Inszenierte Fotografie
„Eigentlich“, bemerkt die Berliner Morgenpost anlässlich der Ausstellung, „ist es keine Fotografie, was sie betreibt, sondern Konzeptkunst. Sie inszeniert und ist dabei mit allen Wassern der postmodernen Ästhetik gewaschen, gleichzeitig stellt sie eine ganz intime Beziehung zu ihren Objekten her, geht sehr nahe an sie heran. Sie achtet peinlich genau auf Details: Der Mann auf dem Stuhl trägt keine Socken unter der schwarzen Hose, und seine Schuhe sind wie Clownsschuhe – circa eine Nummer zu groß. Übrigens handelt es sich bei ihm um den Komiker Jim Carrey. Wer je auch nur einen Carrey-Film gesehen hat, „Die Truman-Show“ etwa, erkennt in Leibovitz Foto alles wieder, was diesen Mann so komisch und seinen Witz gleichzeitig so dämonisch, so bestürzend, so verwirrend erscheinen lässt.“
Was die „intime Beziehung zu ihren Objekten“ angeht, hege ich gewisse Zweifel, nicht nur wegen des Begriffs „Objekt“, sondern weil sie die intime Nähe offensichtlich häufig gerade nicht herstellen kann – was kaum wundert, wenn man sieht, wie so ein Shoot abläuft. Das ist eher großes Kino als intimes Foto. Natürlich kann man mit Susan Sontag fordern: „go deeper“, aber Leibovitz ist eine kommerzielle Fotografin! 1987 wurde sie mit der American Express-Kampagne international bekannt. Was für eine Karriere! Von der Studentin mit der Knipse, die mit Rockmusikern zusammen kokst und dabei Schnappschüsse von Musikern vor, auf und hinter der Bühne macht, zu einer Werbefotografin mit Riesenbudgets und total durchgeplanten Inszenierungen in knapp 15 Jahren.
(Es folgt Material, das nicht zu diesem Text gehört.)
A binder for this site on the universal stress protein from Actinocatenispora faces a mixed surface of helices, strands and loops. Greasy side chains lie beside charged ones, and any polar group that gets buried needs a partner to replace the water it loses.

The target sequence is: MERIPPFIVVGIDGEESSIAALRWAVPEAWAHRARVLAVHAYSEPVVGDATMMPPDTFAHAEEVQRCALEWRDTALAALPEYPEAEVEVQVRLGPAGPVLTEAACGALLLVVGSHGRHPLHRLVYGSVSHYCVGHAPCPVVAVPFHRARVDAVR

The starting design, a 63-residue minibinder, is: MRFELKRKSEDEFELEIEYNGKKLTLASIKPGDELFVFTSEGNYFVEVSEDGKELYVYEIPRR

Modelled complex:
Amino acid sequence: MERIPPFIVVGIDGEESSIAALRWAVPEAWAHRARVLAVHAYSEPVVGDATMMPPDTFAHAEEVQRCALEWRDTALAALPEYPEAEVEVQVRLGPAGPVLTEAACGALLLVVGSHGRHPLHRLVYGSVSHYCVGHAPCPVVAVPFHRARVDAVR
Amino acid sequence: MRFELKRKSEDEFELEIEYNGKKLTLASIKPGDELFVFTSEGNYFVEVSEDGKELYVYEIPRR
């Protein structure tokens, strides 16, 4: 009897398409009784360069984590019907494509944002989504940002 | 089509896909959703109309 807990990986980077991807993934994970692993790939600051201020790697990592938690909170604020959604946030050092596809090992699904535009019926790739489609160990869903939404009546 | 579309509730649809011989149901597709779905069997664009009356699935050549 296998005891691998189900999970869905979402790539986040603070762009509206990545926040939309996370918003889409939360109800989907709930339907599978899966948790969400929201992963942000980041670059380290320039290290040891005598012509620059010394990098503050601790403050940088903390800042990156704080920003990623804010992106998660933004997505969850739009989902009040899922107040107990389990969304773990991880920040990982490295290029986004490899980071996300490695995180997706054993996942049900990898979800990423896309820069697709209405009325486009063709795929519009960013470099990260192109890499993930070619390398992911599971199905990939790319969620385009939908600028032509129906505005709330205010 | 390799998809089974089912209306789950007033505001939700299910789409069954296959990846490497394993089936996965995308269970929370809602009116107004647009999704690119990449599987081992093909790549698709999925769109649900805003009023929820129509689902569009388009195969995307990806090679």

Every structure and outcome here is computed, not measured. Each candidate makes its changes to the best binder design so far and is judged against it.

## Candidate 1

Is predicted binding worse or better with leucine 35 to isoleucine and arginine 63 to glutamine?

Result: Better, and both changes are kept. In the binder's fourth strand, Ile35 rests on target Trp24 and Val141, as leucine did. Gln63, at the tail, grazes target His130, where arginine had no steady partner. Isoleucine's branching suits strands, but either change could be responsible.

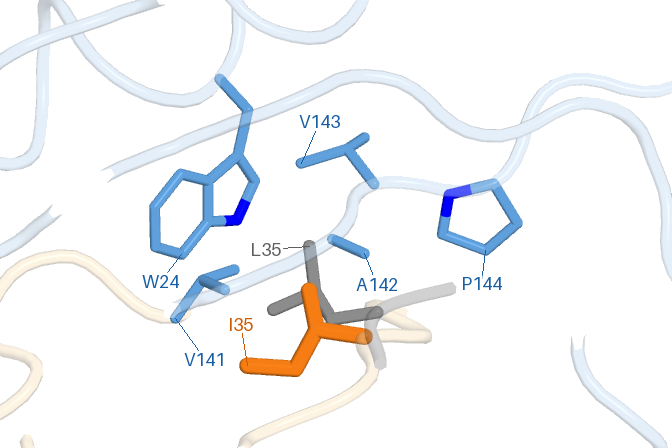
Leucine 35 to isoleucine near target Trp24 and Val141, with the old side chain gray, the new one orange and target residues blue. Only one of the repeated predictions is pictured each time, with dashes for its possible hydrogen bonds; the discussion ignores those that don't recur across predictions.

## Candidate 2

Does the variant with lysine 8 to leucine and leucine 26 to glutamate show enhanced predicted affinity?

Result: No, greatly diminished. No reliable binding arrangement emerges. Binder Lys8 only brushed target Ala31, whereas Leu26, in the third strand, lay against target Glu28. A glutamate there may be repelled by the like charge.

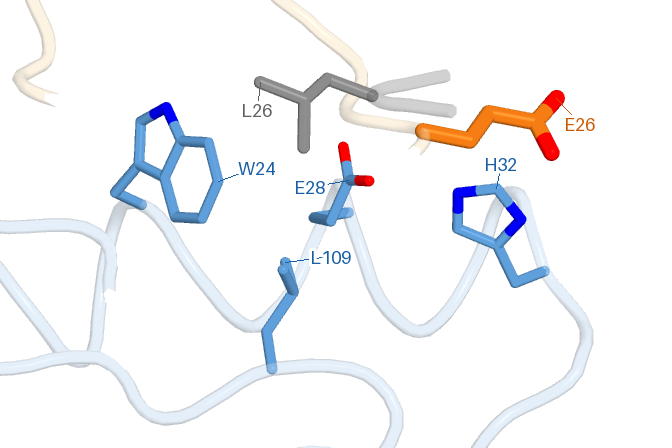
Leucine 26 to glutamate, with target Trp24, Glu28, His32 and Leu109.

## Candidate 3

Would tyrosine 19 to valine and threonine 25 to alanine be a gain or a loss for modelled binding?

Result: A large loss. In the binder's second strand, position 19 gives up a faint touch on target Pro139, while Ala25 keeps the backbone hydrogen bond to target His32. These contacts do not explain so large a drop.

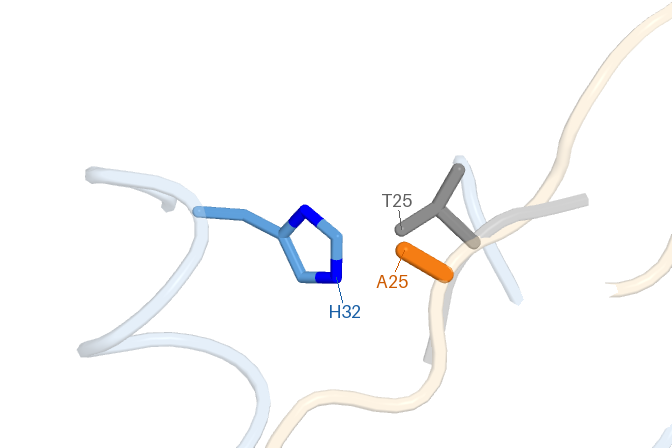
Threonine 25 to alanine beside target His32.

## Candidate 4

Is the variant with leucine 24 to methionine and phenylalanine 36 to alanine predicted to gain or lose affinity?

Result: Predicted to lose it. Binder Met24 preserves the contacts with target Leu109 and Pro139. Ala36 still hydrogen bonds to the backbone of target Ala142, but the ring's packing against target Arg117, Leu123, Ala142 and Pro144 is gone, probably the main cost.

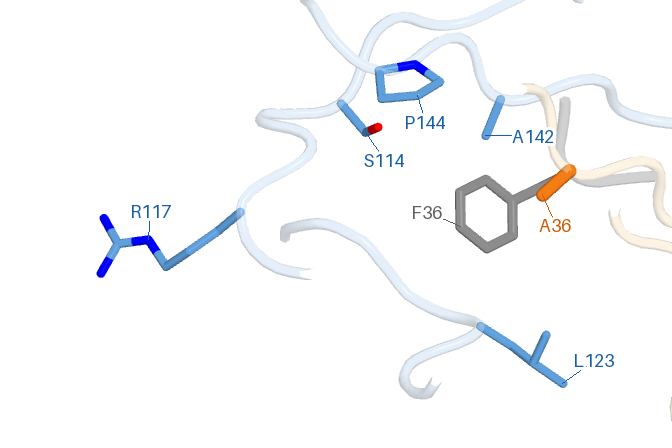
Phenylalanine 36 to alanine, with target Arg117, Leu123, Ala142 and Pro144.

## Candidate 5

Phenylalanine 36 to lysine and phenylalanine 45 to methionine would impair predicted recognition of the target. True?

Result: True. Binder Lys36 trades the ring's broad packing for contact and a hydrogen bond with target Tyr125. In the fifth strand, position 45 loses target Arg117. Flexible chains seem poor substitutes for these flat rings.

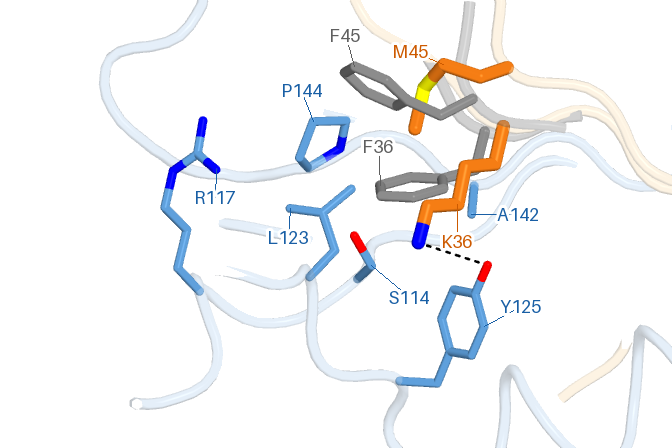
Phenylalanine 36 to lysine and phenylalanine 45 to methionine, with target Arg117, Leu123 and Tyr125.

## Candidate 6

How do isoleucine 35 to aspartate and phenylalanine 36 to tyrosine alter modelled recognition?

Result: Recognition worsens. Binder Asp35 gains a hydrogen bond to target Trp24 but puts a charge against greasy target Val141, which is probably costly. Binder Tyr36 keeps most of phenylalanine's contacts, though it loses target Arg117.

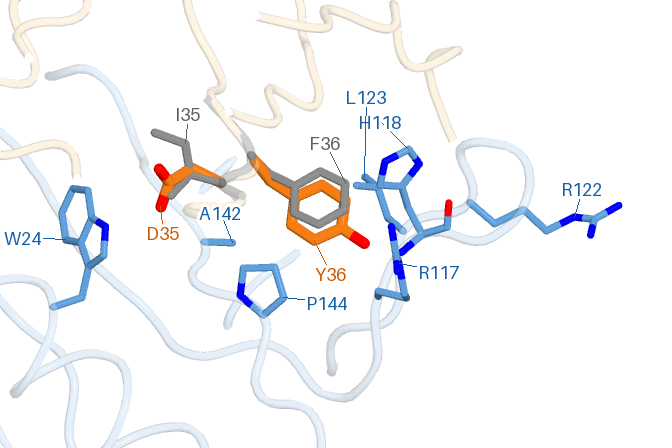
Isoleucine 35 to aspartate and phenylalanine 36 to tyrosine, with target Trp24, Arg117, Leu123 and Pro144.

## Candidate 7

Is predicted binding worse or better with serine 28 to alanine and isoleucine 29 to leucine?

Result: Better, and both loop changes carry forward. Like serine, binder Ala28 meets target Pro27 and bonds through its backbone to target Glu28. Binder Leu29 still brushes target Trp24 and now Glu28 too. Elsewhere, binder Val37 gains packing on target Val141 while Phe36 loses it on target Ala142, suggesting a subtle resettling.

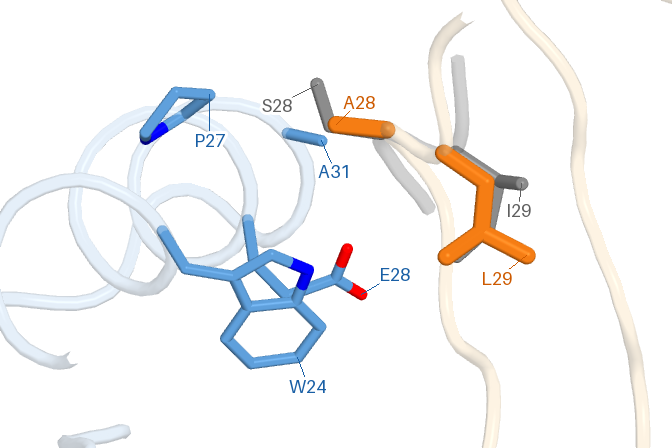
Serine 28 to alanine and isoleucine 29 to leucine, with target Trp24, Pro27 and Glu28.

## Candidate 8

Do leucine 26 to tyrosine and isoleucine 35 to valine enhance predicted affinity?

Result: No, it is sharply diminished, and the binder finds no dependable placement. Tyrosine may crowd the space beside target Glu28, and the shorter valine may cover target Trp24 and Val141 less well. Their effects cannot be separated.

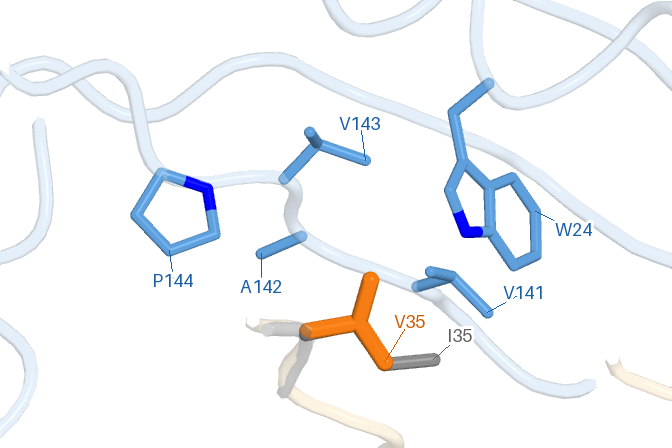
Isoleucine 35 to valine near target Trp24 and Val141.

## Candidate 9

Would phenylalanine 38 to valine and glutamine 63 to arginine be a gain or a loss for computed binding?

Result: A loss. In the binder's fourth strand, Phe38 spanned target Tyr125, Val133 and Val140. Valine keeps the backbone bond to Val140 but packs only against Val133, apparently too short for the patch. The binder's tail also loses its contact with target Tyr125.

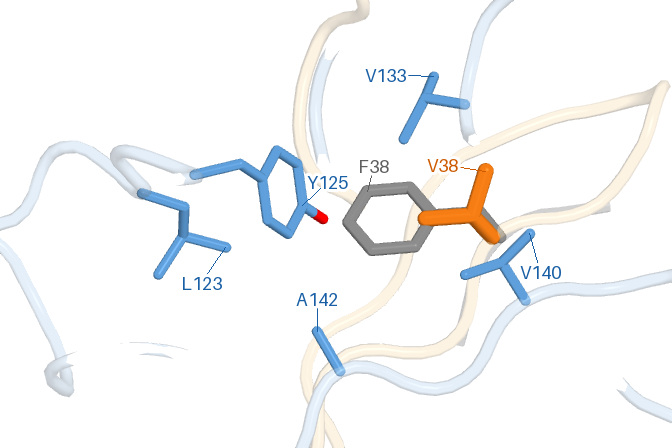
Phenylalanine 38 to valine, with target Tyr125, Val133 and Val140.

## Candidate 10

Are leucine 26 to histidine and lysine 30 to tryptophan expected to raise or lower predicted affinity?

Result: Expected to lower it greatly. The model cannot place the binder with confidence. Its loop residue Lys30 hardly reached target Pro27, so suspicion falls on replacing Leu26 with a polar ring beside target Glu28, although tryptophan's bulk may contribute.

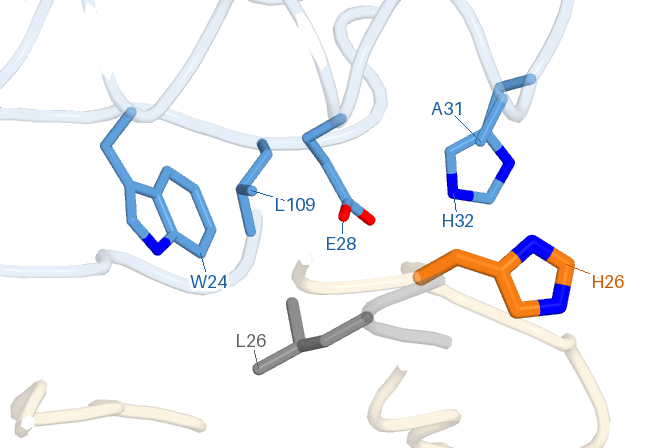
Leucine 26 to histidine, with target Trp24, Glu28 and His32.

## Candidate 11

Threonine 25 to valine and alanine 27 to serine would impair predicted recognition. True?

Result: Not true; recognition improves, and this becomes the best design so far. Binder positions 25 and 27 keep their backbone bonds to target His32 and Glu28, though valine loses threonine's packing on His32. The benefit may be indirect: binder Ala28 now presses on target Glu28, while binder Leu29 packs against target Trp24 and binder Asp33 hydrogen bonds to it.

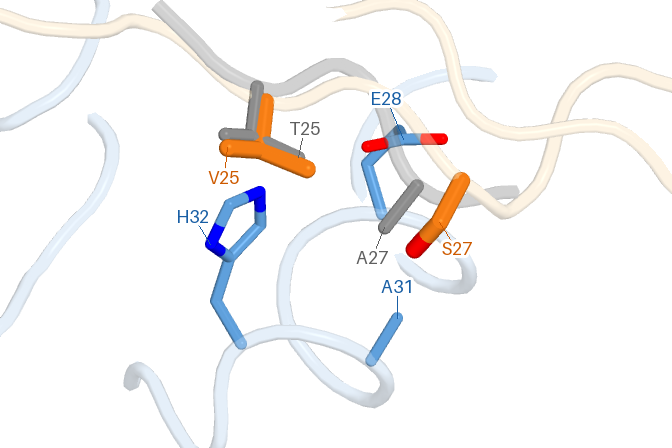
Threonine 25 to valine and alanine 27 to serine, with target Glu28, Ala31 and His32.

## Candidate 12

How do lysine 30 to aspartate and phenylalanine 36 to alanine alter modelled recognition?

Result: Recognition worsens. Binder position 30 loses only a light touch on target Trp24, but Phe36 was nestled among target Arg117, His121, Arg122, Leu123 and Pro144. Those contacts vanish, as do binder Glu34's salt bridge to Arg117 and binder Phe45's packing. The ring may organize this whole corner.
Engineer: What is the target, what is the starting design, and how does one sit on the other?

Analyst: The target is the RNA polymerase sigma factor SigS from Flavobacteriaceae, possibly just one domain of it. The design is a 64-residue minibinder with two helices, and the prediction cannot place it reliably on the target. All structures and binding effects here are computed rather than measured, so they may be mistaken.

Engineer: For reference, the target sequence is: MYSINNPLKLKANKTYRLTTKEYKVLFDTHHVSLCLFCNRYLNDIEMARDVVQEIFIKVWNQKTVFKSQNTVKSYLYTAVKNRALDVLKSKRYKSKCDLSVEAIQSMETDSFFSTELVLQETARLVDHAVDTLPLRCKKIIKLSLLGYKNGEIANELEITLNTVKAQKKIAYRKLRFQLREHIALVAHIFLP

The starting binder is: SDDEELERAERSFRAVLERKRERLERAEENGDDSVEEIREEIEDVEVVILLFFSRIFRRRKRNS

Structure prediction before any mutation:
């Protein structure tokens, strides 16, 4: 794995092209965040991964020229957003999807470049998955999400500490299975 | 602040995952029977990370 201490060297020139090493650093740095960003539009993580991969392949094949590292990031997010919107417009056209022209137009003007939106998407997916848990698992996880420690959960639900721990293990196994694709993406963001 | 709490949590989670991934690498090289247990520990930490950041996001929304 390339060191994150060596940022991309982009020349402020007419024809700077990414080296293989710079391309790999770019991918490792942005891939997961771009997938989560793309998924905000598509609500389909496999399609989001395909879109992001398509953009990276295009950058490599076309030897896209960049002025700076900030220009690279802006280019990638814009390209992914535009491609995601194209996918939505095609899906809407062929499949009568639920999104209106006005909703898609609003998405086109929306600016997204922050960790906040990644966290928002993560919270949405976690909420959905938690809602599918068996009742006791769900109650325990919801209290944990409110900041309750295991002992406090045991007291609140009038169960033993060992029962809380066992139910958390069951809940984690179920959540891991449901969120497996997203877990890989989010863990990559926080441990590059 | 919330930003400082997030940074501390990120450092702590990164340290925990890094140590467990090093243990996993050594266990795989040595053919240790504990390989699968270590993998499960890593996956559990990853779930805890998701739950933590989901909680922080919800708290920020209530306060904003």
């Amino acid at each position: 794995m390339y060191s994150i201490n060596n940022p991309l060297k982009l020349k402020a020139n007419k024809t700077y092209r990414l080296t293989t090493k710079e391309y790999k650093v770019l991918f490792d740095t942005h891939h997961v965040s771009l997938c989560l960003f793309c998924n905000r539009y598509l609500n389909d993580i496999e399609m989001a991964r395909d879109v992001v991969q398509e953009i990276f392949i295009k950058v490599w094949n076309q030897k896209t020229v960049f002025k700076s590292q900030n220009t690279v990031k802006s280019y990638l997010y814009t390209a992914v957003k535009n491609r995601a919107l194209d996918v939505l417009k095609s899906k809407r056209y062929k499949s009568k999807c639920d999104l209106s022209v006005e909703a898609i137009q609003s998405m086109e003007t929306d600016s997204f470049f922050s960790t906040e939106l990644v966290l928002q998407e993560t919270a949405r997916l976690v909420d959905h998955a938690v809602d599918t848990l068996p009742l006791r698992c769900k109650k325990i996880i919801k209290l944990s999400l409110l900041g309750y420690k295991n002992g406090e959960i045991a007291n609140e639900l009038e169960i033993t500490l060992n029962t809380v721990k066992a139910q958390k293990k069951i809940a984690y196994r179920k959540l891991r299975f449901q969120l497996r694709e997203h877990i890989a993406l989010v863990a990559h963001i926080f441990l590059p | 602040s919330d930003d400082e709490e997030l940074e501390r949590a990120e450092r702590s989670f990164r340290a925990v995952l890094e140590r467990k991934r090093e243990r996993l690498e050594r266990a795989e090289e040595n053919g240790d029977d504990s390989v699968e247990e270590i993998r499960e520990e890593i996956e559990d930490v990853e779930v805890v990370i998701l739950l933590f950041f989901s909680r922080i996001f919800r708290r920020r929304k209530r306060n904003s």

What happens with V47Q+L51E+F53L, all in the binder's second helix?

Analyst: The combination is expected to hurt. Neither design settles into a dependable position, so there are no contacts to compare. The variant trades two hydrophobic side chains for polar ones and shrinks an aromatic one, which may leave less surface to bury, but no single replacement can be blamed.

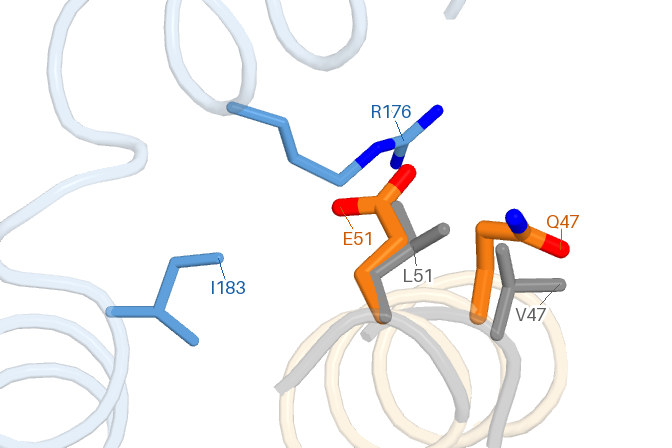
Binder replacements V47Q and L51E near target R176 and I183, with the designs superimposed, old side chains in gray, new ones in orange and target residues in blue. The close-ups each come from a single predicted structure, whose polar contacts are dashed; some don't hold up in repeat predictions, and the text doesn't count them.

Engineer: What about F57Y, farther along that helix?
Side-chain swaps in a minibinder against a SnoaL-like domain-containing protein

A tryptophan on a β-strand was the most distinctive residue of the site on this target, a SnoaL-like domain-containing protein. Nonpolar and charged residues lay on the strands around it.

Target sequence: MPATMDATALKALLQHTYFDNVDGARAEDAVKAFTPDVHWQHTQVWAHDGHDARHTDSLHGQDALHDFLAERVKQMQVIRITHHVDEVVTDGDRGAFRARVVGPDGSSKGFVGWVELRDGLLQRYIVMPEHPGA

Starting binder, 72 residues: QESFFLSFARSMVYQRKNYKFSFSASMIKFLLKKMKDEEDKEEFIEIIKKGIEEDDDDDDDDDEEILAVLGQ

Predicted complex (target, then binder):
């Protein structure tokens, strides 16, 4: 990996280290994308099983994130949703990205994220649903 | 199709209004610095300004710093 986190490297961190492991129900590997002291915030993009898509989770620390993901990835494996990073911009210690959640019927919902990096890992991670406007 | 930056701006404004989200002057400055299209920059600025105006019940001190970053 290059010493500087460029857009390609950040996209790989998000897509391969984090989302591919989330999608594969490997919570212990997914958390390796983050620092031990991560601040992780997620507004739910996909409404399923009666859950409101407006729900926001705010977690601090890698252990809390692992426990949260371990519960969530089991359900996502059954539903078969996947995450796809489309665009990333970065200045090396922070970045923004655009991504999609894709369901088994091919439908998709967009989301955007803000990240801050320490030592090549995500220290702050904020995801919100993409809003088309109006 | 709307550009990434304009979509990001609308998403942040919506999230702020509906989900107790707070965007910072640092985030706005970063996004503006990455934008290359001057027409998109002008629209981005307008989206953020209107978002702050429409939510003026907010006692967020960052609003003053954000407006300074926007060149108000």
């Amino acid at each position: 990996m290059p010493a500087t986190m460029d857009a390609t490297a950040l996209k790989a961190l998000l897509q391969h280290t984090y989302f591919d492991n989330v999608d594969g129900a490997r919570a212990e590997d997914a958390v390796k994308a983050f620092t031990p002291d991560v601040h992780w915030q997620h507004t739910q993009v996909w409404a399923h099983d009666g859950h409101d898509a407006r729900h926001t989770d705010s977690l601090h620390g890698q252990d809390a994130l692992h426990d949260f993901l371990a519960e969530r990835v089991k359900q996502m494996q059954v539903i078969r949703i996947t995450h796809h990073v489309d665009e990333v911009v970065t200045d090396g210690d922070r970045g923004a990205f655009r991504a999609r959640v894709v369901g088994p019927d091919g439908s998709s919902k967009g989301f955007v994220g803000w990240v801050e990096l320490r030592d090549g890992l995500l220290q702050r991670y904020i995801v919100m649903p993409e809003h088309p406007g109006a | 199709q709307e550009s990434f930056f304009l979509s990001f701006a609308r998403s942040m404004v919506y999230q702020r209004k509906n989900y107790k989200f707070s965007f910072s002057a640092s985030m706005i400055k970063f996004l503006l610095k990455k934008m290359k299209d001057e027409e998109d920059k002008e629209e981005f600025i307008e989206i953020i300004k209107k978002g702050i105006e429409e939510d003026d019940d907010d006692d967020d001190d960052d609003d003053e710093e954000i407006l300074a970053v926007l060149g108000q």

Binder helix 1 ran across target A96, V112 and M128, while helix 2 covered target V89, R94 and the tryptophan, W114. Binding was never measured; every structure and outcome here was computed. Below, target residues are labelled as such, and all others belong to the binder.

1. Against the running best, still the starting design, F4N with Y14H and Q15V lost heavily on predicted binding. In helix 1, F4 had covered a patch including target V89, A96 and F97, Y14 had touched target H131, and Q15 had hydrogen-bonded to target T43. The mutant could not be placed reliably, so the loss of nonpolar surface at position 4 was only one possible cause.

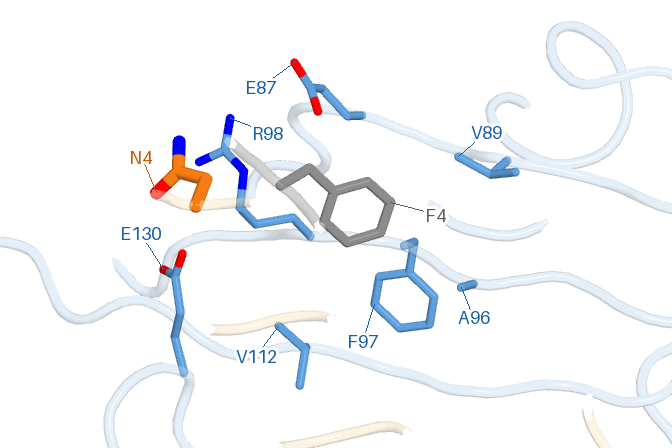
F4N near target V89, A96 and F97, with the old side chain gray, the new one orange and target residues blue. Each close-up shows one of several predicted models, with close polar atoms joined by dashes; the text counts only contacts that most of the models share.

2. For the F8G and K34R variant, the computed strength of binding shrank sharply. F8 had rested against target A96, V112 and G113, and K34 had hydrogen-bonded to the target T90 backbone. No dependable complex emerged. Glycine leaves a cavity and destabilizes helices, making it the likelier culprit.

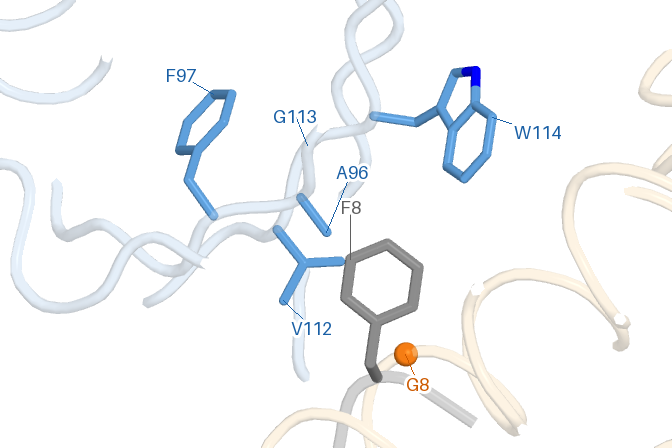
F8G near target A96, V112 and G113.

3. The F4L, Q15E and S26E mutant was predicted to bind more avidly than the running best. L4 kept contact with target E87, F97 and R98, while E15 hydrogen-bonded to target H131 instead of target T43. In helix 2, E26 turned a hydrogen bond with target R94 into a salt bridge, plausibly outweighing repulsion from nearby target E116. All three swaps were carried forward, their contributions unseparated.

Bei dem, was sie in den insgesamt 30 Jahren ihrer Karriere geleistet hat, darf auch mal eine Lavazza-Kampagne zum optischen Desaster entgleisen. Seit sie Mutter ist, gibt es ohnehin Wichtigeres als Werbung.
Bei dem atemlosen Leben, das sie führt, „vergaß“ sie, die selbst fünf Geschwister hat, eigene Kinder zu bekommen, und holte das in einem Alter nach, in dem sonst nur Männer noch einmal zu Eltern werden. Mit 51 brachte sie ihre Tochter Sarah zur Welt und 2005 wurden ihre Zwillingstöchter Susan und Samuelle von einer Leihmutter geboren.
Am Ende des interessanten und auch beeindruckenden Films kann man jedenfalls eines mit Gewissheit sagen, „kamerascheu“ ist die „Starfotografin“ nun wirklich nicht. Eher schon Musterbeispiel zum Thema Selbstvermarktung. Auch darin kann sich so mancher Fotograf bei ihr etwas abgucken.